> Task instructions
Give every line from the entries that contains "EVQLVESGGGLVRAGGSLRLSCAASLRTNLFIWRPFGWFRQDPGKEREFVAAIKGRDSITSYPDSVKGRFTISKDNARNAVYLQMNNLKPEDTAVYYCAVAVGLGSDGGLIWYWGQGTQVTVSS".

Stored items
=======

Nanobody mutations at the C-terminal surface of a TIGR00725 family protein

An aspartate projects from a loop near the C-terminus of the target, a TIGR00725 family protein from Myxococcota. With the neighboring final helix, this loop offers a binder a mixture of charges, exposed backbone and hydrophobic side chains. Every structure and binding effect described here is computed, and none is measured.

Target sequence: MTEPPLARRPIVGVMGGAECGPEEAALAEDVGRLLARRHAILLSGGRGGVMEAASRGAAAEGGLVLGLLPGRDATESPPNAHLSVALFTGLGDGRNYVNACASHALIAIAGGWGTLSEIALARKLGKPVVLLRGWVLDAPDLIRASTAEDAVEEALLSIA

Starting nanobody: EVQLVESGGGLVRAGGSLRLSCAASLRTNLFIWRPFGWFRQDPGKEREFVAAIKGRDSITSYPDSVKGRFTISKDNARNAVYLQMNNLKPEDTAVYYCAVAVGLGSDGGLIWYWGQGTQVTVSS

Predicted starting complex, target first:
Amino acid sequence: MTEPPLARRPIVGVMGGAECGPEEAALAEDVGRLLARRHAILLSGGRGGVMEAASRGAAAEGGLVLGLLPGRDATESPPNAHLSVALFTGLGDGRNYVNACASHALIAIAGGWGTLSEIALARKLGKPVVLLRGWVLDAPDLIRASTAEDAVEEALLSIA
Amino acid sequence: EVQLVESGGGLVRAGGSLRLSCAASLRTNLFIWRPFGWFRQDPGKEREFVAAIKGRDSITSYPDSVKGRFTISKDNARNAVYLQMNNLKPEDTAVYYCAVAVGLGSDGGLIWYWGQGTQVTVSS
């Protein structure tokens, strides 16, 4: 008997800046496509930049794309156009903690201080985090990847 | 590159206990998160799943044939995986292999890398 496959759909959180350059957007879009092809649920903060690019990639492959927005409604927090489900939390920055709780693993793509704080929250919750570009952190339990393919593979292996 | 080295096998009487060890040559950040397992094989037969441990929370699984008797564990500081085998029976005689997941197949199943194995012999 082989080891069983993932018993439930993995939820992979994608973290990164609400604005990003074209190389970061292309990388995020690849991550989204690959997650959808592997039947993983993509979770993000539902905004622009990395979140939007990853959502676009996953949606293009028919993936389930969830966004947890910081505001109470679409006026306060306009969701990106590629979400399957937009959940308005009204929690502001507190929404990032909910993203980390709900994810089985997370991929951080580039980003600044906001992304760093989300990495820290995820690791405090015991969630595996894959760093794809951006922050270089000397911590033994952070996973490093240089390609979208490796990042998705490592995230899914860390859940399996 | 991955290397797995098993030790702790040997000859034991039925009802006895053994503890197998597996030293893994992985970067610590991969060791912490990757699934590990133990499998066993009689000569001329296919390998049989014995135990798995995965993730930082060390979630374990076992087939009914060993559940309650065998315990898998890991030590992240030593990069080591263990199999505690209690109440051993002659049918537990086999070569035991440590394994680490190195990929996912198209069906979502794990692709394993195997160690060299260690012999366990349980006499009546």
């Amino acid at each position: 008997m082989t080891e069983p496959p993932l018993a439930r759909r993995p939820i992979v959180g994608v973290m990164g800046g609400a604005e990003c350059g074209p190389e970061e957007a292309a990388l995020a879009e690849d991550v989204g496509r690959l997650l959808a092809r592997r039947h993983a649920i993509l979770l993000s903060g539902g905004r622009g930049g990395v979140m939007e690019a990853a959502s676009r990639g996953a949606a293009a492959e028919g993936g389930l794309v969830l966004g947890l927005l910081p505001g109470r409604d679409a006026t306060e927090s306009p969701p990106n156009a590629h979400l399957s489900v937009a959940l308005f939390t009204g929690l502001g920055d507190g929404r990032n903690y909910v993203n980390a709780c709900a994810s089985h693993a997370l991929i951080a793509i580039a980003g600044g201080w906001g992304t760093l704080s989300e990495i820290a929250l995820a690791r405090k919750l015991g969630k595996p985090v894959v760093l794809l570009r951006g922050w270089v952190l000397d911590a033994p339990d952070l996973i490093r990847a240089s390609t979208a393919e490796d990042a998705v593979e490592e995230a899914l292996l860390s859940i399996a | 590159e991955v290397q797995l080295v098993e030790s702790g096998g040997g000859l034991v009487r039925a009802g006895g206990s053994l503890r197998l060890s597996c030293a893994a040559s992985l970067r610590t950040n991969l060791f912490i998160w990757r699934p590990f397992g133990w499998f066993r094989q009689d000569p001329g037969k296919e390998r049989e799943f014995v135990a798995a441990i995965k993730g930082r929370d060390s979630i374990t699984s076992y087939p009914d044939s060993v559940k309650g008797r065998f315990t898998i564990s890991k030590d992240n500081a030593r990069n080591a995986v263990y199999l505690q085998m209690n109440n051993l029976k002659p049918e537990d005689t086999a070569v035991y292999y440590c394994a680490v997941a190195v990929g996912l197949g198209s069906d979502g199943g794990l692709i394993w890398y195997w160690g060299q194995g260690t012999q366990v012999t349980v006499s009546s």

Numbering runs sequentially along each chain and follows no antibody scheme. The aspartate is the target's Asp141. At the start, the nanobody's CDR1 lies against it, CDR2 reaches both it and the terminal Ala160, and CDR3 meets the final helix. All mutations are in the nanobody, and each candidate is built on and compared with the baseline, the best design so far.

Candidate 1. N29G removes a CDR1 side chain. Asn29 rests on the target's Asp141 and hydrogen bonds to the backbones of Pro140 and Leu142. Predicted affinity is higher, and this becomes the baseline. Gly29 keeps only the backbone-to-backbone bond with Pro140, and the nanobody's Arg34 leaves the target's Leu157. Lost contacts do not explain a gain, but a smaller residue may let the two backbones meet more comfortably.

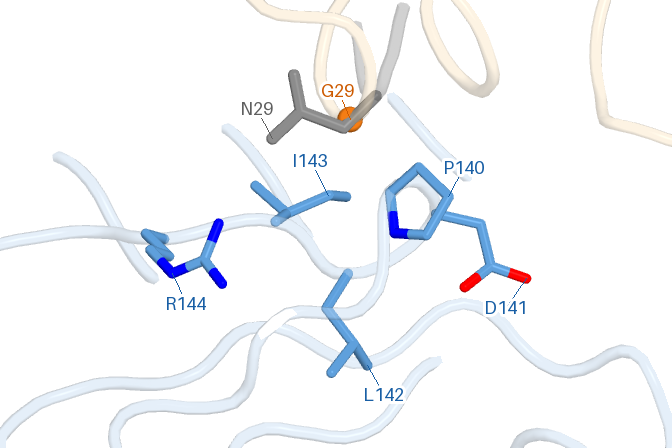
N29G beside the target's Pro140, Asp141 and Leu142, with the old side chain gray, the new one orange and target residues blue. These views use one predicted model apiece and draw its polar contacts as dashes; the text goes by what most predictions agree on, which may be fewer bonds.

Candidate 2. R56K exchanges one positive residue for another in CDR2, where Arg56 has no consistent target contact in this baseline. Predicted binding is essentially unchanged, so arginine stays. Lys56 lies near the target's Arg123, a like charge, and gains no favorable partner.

=======

> Result for this task
Starting nanobody: EVQLVESGGGLVRAGGSLRLSCAASLRTNLFIWRPFGWFRQDPGKEREFVAAIKGRDSITSYPDSVKGRFTISKDNARNAVYLQMNNLKPEDTAVYYCAVAVGLGSDGGLIWYWGQGTQVTVSS
Amino acid sequence: EVQLVESGGGLVRAGGSLRLSCAASLRTNLFIWRPFGWFRQDPGKEREFVAAIKGRDSITSYPDSVKGRFTISKDNARNAVYLQMNNLKPEDTAVYYCAVAVGLGSDGGLIWYWGQGTQVTVSS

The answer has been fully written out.